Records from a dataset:
---

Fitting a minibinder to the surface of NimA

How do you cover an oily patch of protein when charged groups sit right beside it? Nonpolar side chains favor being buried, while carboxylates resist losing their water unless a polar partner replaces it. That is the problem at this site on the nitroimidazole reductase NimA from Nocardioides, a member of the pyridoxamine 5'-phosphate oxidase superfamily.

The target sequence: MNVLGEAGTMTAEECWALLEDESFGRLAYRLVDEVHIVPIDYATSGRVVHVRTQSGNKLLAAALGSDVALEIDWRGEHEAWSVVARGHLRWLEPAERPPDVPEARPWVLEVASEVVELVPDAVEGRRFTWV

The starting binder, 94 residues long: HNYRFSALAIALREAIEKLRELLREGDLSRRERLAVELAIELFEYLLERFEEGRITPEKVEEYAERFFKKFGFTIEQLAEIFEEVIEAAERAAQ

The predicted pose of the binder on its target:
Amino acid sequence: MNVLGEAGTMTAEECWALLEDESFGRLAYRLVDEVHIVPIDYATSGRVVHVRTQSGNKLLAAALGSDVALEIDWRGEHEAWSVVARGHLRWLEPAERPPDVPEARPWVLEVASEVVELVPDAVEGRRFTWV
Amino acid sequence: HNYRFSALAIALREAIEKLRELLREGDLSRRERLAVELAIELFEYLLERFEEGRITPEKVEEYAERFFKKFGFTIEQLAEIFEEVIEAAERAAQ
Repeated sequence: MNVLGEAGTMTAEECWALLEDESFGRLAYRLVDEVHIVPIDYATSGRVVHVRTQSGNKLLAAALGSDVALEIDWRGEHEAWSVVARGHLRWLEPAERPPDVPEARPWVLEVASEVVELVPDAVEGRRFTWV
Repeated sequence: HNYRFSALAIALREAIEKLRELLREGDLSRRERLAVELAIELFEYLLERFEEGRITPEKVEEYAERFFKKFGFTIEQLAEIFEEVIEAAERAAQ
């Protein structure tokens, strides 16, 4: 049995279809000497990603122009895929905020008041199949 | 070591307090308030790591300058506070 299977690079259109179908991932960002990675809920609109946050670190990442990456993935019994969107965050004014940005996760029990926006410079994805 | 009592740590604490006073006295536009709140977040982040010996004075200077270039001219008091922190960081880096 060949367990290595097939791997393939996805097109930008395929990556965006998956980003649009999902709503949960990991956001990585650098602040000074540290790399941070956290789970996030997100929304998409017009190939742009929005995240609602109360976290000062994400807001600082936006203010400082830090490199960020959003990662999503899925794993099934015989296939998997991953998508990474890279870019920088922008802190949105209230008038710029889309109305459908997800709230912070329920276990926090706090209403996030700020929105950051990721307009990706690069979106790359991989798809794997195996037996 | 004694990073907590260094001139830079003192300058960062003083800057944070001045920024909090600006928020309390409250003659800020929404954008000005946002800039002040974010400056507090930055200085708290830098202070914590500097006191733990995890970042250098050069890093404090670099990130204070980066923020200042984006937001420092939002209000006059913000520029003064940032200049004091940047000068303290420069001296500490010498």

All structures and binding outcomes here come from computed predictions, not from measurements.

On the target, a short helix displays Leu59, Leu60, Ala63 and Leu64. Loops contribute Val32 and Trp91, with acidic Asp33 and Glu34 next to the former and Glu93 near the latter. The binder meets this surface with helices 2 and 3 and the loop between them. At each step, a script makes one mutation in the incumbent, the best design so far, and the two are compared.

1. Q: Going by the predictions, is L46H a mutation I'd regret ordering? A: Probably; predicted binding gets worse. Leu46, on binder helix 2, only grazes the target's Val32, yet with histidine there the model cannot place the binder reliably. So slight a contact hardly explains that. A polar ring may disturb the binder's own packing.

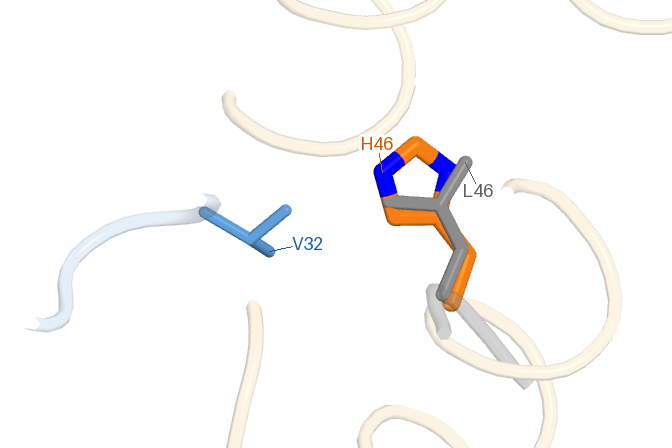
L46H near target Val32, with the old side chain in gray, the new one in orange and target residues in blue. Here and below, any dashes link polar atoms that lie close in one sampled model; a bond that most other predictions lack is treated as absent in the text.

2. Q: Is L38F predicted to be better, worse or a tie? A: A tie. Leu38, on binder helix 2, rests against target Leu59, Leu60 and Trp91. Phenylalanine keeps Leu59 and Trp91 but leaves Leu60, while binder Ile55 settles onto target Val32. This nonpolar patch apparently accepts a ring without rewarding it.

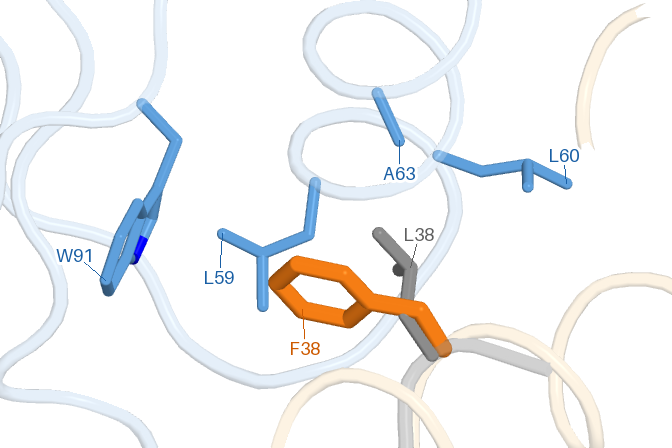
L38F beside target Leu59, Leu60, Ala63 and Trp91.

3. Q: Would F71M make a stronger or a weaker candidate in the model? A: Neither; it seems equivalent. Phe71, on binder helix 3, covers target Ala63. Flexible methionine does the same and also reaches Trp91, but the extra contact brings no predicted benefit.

---

:: Exercise aim ::
Where a line of the data holds "predicted", show that line.

:: Answer for the task ::
The predicted pose of the binder on its target:
1. Q: Going by the predictions, is L46H a mutation I'd regret ordering? A: Probably; predicted binding gets worse. Leu46, on binder helix 2, only grazes the target's Val32, yet with histidine there the model cannot place the binder reliably. So slight a contact hardly explains that. A polar ring may disturb the binder's own packing.
2. Q: Is L38F predicted to be better, worse or a tie? A: A tie. Leu38, on binder helix 2, rests against target Leu59, Leu60 and Trp91. Phenylalanine keeps Leu59 and Trp91 but leaves Leu60, while binder Ile55 settles onto target Val32. This nonpolar patch apparently accepts a ring without rewarding it.
3. Q: Would F71M make a stronger or a weaker candidate in the model? A: Neither; it seems equivalent. Phe71, on binder helix 3, covers target Ala63. Flexible methionine does the same and also reaches Trp91, but the extra contact brings no predicted benefit.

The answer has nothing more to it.